Ds' old secondary school offers Urdu as an equal choice to French and/or German/Spanish (which are offered in alternate years ds was a "Spanish" year ) and it can be studied all the way up to Advanced Higher if wanted.

It's a reflection of the demographics of the school. #justsaying Wink

yellowspanner · 05/05/2021 23:17

Bornto,
What on Earth are you talking about "it it written on a bus".
It makes no sense.
The government have sent the navy to protect fishing waters in and around Jersey.
How can that have been written on a bus?

And Peregrina, I notice that you have not answered my question about whether you think it right that France are threatening to cut off the electricity to Jersey. You go on and on about Clavinova not answering your questions.
How about answering mine.

HannibalHayeski · 05/05/2021 23:26

Lucy Fisher
@LOS_Fisher
NEW: Boris Johnson has deployed two Royal Navy Offshore Patrol Vessels to Jersey

PM & Chief Minister of Jersey this eve discussed prospect of St Helier blockade

They "stressed the urgent need for a de-escalation in tensions" & dialogue with France on fishing access, says No 10"

"We need to de-escalate this" says man sending two warships to the scene...

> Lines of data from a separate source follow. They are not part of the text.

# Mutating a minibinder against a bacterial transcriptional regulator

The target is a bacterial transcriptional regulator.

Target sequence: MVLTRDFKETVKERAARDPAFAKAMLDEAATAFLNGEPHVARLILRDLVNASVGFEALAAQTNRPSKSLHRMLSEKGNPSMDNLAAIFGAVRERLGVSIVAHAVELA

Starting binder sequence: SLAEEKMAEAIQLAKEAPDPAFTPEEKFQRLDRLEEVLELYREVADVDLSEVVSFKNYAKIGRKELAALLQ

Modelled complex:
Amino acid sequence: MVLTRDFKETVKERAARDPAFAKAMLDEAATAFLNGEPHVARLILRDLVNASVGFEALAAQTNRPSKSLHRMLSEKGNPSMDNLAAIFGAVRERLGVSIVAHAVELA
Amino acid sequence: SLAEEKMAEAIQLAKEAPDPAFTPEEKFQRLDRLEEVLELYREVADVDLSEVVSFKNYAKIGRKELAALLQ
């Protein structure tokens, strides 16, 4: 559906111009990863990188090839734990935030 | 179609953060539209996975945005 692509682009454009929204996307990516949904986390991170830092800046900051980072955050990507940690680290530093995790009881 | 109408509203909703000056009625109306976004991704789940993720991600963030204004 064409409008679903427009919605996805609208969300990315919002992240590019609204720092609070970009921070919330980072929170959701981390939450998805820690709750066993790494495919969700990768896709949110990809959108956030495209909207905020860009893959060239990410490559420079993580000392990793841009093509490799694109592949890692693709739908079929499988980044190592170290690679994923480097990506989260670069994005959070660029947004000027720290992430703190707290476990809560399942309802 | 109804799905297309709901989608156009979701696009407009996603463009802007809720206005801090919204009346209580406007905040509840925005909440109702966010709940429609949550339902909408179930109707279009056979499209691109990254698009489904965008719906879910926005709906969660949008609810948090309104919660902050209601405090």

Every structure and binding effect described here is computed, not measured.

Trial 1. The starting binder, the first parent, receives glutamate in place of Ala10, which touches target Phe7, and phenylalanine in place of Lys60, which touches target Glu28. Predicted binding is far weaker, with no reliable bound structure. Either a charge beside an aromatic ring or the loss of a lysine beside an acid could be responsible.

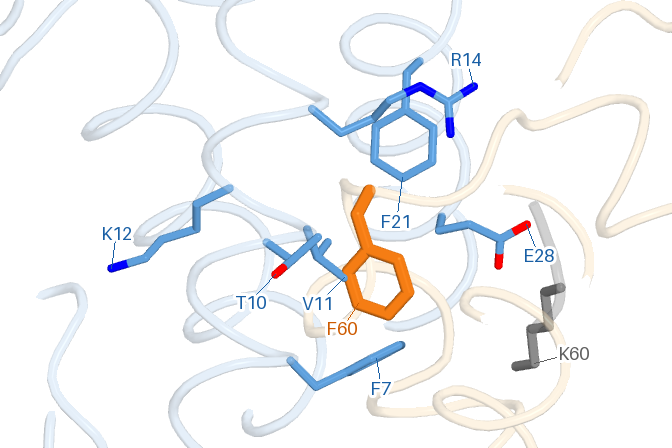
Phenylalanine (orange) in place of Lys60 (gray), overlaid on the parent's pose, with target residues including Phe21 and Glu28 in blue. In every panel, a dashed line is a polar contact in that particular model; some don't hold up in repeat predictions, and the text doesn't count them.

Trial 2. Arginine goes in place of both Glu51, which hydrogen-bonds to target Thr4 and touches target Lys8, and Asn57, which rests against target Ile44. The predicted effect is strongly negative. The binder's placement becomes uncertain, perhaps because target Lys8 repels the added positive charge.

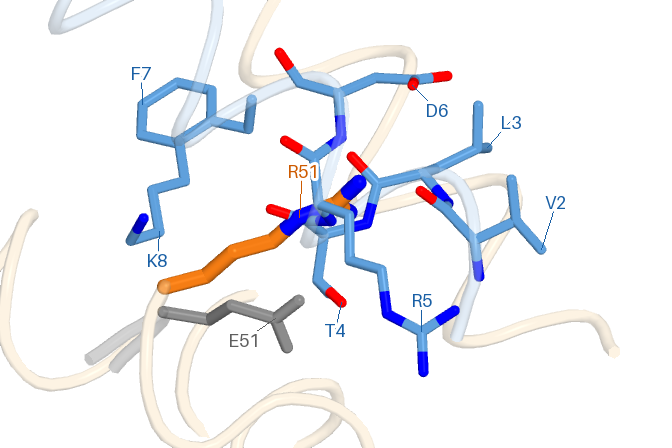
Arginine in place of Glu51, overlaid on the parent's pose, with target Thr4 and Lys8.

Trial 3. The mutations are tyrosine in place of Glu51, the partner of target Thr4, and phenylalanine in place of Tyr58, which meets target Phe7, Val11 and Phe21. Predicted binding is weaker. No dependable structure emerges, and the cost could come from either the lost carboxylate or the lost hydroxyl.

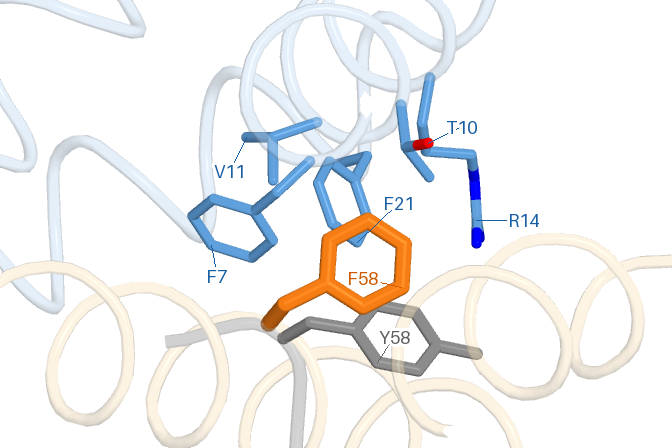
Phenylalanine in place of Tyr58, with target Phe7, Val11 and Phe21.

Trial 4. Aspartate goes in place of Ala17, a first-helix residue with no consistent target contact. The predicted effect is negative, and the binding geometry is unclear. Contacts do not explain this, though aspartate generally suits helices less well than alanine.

mathanxiety · 06/05/2021 05:35

Actually, the Navy has been sent to prevent French fishing boats from blockading the main port of Jersey. Apparently the fishermen were making noises about engaging in that time-honoured French practice.

Peregrina · 06/05/2021 06:59

And Peregrina, I notice that you have not answered my question about whether you think it right that France are threatening to cut off the electricity to Jersey. You go on and on about Clavinova not answering your questions.
How about answering mine.

Far from it, you appear to have missed it. At 6:57 on 5th May I asked if anyone thought it reasonable for the French to cut off the electricity? Does that not imply the answer that it's not? This is where I mentioned jaw-jaw being better than war-war, which you appeared not to understand.

I later went on comment that a territory outside the EU looked as though it had been dropped into a conflict not of its own making. Finally at 12:52 asked where had the conflict come from? I suggested that Johnson got back to the negotiating table. I didn't specifically mention electricity there, it was about blockading Jersey.

Yes, it was stupid threat, made I think by their fisheries minister speaking extremely unwisely, but it hasn't been a threat from the French Government, to my knowledge. It still means that sitting round the table and negotiating properly is the best way forward.

That may not be the answer you want, but it's a pretty full one. If you want me to say boo hoo nasty EU bullying us, nasty French bullying us, we were doing nothing but minding our own business then I can't. Johnson negotiated a bad deal and now it's beginning to rebound on him. A skillful negotiator would not have let this problem arise.